Compliance » Developing a Non-Compete Implementation Strategy

Developing a Non-Compete Implementation Strategy

By Robert W. Horton

October 28, 2022

Developing a Non-Compete Implementation Strategy

Robert W. Horton is a member at Bass, Berry & Sims and chair of the firm’s Labor & Employment Practice. He represents management in all areas of labor and employment law.

If your business does not have non-compete agreements in place but would like to develop one, what are the options and best practices you should consider?

The jumping-off point for consideration is understanding that non-compete agreements are generally disfavored as a matter of public policy because individuals are being restricted in their opportunity to find work and support themselves. The public policy issue results in different approaches toward non-competes in every state. Even in the states viewed as most favorable toward the enforcement of non-competes, courts will require (as a matter of common law or statute) that the employer have a protectable interest that justifies non-compete restrictions (e.g., confidential information provided to employees, goodwill created by the employees and specialized training given to employees).

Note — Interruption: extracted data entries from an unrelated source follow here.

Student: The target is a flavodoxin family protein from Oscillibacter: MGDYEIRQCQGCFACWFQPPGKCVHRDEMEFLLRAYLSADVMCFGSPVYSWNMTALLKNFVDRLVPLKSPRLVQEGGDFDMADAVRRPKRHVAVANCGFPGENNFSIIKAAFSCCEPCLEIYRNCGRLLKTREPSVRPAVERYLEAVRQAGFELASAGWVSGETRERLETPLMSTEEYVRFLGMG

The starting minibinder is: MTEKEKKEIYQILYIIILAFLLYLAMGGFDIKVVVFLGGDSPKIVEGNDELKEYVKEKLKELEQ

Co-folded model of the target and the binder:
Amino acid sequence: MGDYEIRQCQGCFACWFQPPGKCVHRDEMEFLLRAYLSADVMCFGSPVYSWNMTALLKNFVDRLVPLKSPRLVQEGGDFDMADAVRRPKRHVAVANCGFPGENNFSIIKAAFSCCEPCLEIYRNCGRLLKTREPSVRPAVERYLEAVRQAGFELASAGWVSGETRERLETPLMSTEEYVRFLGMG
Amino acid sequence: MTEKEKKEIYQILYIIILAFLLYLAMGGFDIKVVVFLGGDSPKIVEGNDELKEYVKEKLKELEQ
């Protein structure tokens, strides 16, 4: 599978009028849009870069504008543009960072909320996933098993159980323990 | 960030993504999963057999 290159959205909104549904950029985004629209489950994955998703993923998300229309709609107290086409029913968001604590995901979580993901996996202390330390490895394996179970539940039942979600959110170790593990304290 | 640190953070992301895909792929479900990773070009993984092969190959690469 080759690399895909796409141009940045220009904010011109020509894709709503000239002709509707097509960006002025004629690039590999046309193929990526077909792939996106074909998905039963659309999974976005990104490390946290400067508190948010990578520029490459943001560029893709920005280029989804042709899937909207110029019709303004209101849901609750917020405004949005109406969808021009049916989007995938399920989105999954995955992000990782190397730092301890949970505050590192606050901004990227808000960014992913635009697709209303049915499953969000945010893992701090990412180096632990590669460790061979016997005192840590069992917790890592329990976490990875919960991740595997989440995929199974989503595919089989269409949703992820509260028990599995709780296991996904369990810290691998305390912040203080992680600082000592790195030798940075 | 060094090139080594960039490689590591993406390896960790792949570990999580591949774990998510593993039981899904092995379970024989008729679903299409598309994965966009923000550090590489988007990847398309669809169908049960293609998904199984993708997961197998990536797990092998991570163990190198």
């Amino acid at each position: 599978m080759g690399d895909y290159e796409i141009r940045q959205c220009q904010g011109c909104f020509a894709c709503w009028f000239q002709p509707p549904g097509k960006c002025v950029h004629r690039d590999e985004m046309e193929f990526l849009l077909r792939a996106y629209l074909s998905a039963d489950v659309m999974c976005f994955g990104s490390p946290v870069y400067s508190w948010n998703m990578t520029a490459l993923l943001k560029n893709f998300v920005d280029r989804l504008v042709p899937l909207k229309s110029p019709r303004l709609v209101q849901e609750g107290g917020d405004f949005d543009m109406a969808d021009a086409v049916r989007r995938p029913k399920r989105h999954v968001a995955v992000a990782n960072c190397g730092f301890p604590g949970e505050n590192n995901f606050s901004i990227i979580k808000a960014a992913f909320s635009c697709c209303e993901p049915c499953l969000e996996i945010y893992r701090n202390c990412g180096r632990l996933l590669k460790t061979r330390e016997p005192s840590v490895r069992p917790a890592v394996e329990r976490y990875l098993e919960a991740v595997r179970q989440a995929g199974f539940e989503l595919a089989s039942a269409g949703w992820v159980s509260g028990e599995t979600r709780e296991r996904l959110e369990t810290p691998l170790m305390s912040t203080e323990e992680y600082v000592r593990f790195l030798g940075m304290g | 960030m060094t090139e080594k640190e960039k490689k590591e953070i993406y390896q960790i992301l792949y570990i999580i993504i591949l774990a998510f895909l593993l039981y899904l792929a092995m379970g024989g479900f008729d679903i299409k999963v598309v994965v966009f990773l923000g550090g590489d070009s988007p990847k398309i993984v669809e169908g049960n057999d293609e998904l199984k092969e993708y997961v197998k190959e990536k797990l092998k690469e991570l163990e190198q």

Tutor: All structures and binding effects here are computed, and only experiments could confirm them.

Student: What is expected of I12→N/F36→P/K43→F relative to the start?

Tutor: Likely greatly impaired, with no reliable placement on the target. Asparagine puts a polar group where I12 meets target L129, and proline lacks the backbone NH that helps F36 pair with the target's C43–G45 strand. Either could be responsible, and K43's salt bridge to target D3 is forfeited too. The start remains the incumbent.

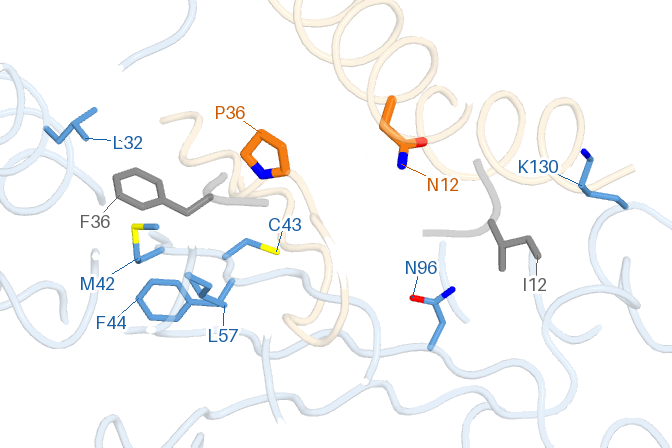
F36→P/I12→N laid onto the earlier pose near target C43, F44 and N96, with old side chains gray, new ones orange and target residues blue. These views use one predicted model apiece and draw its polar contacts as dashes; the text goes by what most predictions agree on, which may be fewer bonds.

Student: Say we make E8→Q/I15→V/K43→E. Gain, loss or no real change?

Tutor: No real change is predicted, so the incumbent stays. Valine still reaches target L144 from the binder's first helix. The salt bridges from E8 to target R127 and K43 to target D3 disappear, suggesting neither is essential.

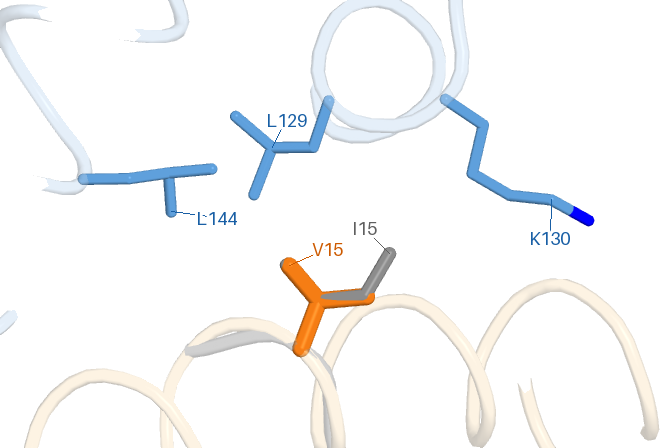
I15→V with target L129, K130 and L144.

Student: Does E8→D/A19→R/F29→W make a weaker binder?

In those states, the scope of non-competes related to duration after the termination of employment and geographic reach must also be limited only to what is reasonably necessary to defend those interests.  

For non-competes arising out of an employment relationship, even in these favorable states, courts may enforce an agreement for up to two years in the geographic area served by the employer during the employment relationship. Such favorable courts, however, often will limit enforcement of the non-compete to a shorter time period and only the geographic area where the employee actually provided services. In less favorable states, non-competes arising out of an employment relationship may not be enforced at all (e.g., California) or may be limited to employees compensated above a certain threshold (e.g., Illinois), limited to a certain duration (e.g., 12 months in Oregon), and/or require compensation for the former employee during the term of the non-compete (e.g., Massachusetts).   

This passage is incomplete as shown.